Krumholz: Are the findings relevant outside the operating room?

Wahr: The findings are relevant to every healthcare team regardless of its makeup or location in the healthcare system. Although we focused on studies addressing the challenges of reducing human error and improving patient safety in the cardiac and other surgical operating rooms, the concepts in these studies are broadly applicable—they have been studied in emergency departments, obstetrical units, medical intervention suites, and other healthcare settings.

Krumholz: What single change would have the biggest effect on patient safety?

Wahr: We would like to see all unit directors, department chairs, and hospital safety officers institute team training in their units. Excellent healthcare team-training tools exist—they simply need to be used. We also would like to see every cardiac surgeon lead a briefing with his or her team before every operation. Data show that such briefings improve many aspects of teamwork, including team members’ willingness to speak up. Briefings/checklists, together with team training, are the two distinct interventions that have improved surgical patient outcomes in large studies.


What’s your view about the potential for team training and presurgical team briefings to improve the safety of cardiac surgery?

3 Responses to “Nontechnical Skills Matter in the Cardiac Operating Room”

  1. Edward Bender, MD says:

    Could not agree more. This became particularly evident with the development of TAVR, in which so many specialists are treating such ill and frail patients. This was recently best exemplified by the approach that David Brown (cardiologist) and Mike Mack (cardiac surgeon) demonstrated at a recent international meeting during a live TAVR case (not that I’m a fan of live cases during meetings). Although I don’t remember the anesthesiologist and the non-physician personnel in the operating room, everyone was part of the process. All processes (routine or critical) were vocalized as if the operating room was the cockpit of a 747. Potential issues were discussed and everybody was assigned a potential activity should a particular problem arise. We should (and we try) to follow the same processes in every cardiac case, be it complex or routine. I think everybody goes into the case with the plan that the goal is to improve the health of the patient but with the realization that virtually every step of the procedure can produce a fatality.

  2. Watch the NFL- they huddle, play call, scheme, and audible(gestures and verbalization).
    As an interventionalists/proceduralist, after the scripted timeout I present the history, the readiness of the patient, indications for the procedure, anticipated findings and if hypothesis proven- proposed remedy. If unexpected findings- an in-procedure timeout to reframe the new information.

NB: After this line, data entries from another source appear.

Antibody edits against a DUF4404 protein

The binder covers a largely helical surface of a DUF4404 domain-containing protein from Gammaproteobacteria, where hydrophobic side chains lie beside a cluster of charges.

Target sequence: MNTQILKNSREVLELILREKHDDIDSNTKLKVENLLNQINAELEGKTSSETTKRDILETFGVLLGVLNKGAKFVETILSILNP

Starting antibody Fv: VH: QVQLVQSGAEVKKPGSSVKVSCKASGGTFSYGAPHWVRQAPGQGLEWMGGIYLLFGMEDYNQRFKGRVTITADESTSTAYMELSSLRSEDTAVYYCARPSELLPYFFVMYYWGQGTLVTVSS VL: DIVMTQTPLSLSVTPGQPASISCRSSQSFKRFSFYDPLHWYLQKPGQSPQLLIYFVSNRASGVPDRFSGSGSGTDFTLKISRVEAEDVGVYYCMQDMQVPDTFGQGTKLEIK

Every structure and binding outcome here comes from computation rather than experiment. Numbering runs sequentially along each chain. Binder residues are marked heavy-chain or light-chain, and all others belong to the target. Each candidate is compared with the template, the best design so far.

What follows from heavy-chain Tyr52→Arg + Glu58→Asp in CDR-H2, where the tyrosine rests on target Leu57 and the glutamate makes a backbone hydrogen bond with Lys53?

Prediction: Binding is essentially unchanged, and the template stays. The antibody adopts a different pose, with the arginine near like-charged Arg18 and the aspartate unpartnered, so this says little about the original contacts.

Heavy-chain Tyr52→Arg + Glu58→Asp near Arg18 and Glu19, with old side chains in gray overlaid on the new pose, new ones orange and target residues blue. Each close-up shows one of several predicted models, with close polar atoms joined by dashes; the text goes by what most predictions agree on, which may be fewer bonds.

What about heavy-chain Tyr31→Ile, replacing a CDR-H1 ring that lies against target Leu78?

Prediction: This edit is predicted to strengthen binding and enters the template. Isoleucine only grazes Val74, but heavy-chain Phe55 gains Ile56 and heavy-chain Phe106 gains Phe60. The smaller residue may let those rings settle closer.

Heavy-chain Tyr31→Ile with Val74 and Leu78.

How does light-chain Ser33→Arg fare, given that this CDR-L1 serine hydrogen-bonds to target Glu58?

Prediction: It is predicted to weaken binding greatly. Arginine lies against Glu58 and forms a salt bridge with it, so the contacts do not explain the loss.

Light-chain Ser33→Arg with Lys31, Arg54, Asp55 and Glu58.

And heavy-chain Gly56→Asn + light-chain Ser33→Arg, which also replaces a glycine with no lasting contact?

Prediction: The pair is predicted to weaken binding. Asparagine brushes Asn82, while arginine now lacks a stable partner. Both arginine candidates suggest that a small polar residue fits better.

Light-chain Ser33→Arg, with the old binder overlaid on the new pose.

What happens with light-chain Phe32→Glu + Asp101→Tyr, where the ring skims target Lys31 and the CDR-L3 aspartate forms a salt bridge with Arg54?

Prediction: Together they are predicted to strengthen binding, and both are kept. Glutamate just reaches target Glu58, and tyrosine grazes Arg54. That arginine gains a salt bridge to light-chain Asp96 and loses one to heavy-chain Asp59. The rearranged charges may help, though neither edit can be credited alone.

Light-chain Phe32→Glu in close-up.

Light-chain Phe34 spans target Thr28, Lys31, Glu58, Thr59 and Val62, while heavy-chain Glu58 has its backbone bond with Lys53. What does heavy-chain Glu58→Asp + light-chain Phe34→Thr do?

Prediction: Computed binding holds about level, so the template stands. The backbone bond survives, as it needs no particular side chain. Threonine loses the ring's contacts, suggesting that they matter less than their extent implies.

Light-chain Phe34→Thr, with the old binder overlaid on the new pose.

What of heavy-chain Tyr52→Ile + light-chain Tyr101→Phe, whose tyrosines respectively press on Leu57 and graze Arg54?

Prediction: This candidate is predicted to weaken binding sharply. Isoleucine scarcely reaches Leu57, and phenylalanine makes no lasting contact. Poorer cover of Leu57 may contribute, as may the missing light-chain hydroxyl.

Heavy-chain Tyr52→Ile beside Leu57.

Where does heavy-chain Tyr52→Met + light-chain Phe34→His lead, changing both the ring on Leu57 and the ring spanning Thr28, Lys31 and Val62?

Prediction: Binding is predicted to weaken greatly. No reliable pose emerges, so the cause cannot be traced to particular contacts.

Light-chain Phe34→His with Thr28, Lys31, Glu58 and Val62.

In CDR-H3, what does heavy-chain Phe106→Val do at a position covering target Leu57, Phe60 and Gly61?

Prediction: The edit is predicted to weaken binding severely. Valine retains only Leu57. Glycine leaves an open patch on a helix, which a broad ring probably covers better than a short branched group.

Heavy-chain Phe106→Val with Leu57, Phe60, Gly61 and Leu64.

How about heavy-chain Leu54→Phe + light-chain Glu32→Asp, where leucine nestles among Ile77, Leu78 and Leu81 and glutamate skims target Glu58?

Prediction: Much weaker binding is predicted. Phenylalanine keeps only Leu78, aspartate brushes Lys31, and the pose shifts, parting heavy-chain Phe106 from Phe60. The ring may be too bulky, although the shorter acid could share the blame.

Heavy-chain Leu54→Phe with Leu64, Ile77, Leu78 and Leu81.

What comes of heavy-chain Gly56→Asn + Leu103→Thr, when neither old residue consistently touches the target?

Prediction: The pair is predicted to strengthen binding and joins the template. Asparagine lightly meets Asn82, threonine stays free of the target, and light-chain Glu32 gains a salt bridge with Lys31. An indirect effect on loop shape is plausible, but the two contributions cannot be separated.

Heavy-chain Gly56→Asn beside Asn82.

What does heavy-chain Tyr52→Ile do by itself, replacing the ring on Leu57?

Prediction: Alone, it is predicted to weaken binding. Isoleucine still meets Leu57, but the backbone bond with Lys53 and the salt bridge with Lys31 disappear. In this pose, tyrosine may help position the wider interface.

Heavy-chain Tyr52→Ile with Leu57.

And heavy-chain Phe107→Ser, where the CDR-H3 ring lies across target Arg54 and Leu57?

  3. Karen Politis, MD says:

    1.Cultivating an open atmosphere – listening to people’s suggestions. 2.Making a point of referring to patients with their names instead of “the gall bladder”.
    3.Keeping the whole team informed on the what we will be doing next.
    4.Being humble and admitting mistakes, but also being decisive when necessary – shouldering the uncertainty.
    5.Trying to keep the atmosphere relaxed, but efficient.
    And as the granddad of human factors, James Reason says, ensuring safety is dealing with “one damn thing after another”.